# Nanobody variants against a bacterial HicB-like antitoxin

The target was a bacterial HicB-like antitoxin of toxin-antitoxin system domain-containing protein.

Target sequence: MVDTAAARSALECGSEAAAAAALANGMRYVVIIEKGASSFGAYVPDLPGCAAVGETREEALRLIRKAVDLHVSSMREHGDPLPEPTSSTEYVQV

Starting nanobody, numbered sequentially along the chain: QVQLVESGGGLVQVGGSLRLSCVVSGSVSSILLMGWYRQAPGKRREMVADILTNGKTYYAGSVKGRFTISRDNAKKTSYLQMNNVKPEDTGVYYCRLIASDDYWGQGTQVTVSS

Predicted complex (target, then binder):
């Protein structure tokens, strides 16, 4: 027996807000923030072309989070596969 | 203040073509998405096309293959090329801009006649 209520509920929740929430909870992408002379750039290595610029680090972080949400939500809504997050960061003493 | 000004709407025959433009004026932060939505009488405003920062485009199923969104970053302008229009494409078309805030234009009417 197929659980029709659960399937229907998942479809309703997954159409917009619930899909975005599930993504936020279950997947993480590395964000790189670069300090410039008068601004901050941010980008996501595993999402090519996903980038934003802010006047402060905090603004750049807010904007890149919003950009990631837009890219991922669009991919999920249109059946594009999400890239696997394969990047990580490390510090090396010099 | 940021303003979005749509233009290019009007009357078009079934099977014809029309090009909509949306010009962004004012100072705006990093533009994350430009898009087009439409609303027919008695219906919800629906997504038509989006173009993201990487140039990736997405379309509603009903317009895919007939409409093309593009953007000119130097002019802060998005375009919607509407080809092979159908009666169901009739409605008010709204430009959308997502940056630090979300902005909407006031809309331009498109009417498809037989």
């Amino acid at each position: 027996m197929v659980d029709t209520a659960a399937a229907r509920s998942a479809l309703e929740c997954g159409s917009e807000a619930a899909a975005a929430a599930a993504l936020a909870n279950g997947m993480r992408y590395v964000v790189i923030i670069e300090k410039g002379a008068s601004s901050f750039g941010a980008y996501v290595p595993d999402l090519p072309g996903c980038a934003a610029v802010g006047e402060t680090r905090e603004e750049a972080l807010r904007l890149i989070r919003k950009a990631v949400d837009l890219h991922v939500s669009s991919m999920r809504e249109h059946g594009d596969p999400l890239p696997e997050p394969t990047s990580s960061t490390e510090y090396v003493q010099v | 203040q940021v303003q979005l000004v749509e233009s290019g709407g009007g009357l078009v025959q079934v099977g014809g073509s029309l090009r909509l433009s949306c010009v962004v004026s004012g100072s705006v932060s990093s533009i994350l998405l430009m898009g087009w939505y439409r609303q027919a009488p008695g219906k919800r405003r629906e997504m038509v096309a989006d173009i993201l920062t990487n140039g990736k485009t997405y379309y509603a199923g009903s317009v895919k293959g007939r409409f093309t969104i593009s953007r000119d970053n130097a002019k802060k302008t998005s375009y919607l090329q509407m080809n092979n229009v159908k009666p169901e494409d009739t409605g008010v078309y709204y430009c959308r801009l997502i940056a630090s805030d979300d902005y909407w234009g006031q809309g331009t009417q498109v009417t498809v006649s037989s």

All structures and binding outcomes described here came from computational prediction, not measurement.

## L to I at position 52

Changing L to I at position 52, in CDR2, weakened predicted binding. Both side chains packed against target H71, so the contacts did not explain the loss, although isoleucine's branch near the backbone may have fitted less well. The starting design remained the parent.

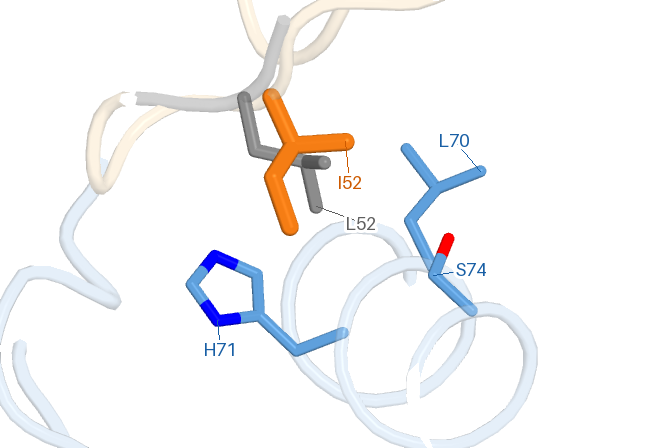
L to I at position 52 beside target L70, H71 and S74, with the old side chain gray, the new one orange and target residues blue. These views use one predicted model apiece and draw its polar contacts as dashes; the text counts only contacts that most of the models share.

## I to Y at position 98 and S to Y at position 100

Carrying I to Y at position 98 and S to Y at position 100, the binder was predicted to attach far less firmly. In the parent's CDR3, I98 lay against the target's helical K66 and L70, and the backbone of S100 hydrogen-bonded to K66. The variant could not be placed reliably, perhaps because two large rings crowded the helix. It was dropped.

________________________________________

• [Activity]
Where an entry contains an image, skip the image; repeat everything else exactly.

• [Solution for this exercise]
# Nanobody variants against a bacterial HicB-like antitoxin

The target was a bacterial HicB-like antitoxin of toxin-antitoxin system domain-containing protein.

Target sequence: MVDTAAARSALECGSEAAAAAALANGMRYVVIIEKGASSFGAYVPDLPGCAAVGETREEALRLIRKAVDLHVSSMREHGDPLPEPTSSTEYVQV

Starting nanobody, numbered sequentially along the chain: QVQLVESGGGLVQVGGSLRLSCVVSGSVSSILLMGWYRQAPGKRREMVADILTNGKTYYAGSVKGRFTISRDNAKKTSYLQMNNVKPEDTGVYYCRLIASDDYWGQGTQVTVSS

Predicted complex (target, then binder):
């Protein structure tokens, strides 16, 4: 027996807000923030072309989070596969 | 203040073509998405096309293959090329801009006649 209520509920929740929430909870992408002379750039290595610029680090972080949400939500809504997050960061003493 | 000004709407025959433009004026932060939505009488405003920062485009199923969104970053302008229009494409078309805030234009009417 197929659980029709659960399937229907998942479809309703997954159409917009619930899909975005599930993504936020279950997947993480590395964000790189670069300090410039008068601004901050941010980008996501595993999402090519996903980038934003802010006047402060905090603004750049807010904007890149919003950009990631837009890219991922669009991919999920249109059946594009999400890239696997394969990047990580490390510090090396010099 | 940021303003979005749509233009290019009007009357078009079934099977014809029309090009909509949306010009962004004012100072705006990093533009994350430009898009087009439409609303027919008695219906919800629906997504038509989006173009993201990487140039990736997405379309509603009903317009895919007939409409093309593009953007000119130097002019802060998005375009919607509407080809092979159908009666169901009739409605008010709204430009959308997502940056630090979300902005909407006031809309331009498109009417498809037989």
């Amino acid at each position: 027996m197929v659980d029709t209520a659960a399937a229907r509920s998942a479809l309703e929740c997954g159409s917009e807000a619930a899909a975005a929430a599930a993504l936020a909870n279950g997947m993480r992408y590395v964000v790189i923030i670069e300090k410039g002379a008068s601004s901050f750039g941010a980008y996501v290595p595993d999402l090519p072309g996903c980038a934003a610029v802010g006047e402060t680090r905090e603004e750049a972080l807010r904007l890149i989070r919003k950009a990631v949400d837009l890219h991922v939500s669009s991919m999920r809504e249109h059946g594009d596969p999400l890239p696997e997050p394969t990047s990580s960061t490390e510090y090396v003493q010099v | 203040q940021v303003q979005l000004v749509e233009s290019g709407g009007g009357l078009v025959q079934v099977g014809g073509s029309l090009r909509l433009s949306c010009v962004v004026s004012g100072s705006v932060s990093s533009i994350l998405l430009m898009g087009w939505y439409r609303q027919a009488p008695g219906k919800r405003r629906e997504m038509v096309a989006d173009i993201l920062t990487n140039g990736k485009t997405y379309y509603a199923g009903s317009v895919k293959g007939r409409f093309t969104i593009s953007r000119d970053n130097a002019k802060k302008t998005s375009y919607l090329q509407m080809n092979n229009v159908k009666p169901e494409d009739t409605g008010v078309y709204y430009c959308r801009l997502i940056a630090s805030d979300d902005y909407w234009g006031q809309g331009t009417q498109v009417t498809v006649s037989s």

All structures and binding outcomes described here came from computational prediction, not measurement.

## L to I at position 52

Changing L to I at position 52, in CDR2, weakened predicted binding. Both side chains packed against target H71, so the contacts did not explain the loss, although isoleucine's branch near the backbone may have fitted less well. The starting design remained the parent.

L to I at position 52 beside target L70, H71 and S74, with the old side chain gray, the new one orange and target residues blue. These views use one predicted model apiece and draw its polar contacts as dashes; the text counts only contacts that most of the models share.

## I to Y at position 98 and S to Y at position 100

Carrying I to Y at position 98 and S to Y at position 100, the binder was predicted to attach far less firmly. In the parent's CDR3, I98 lay against the target's helical K66 and L70, and the backbone of S100 hydrogen-bonded to K66. The variant could not be placed reliably, perhaps because two large rings crowded the helix. It was dropped.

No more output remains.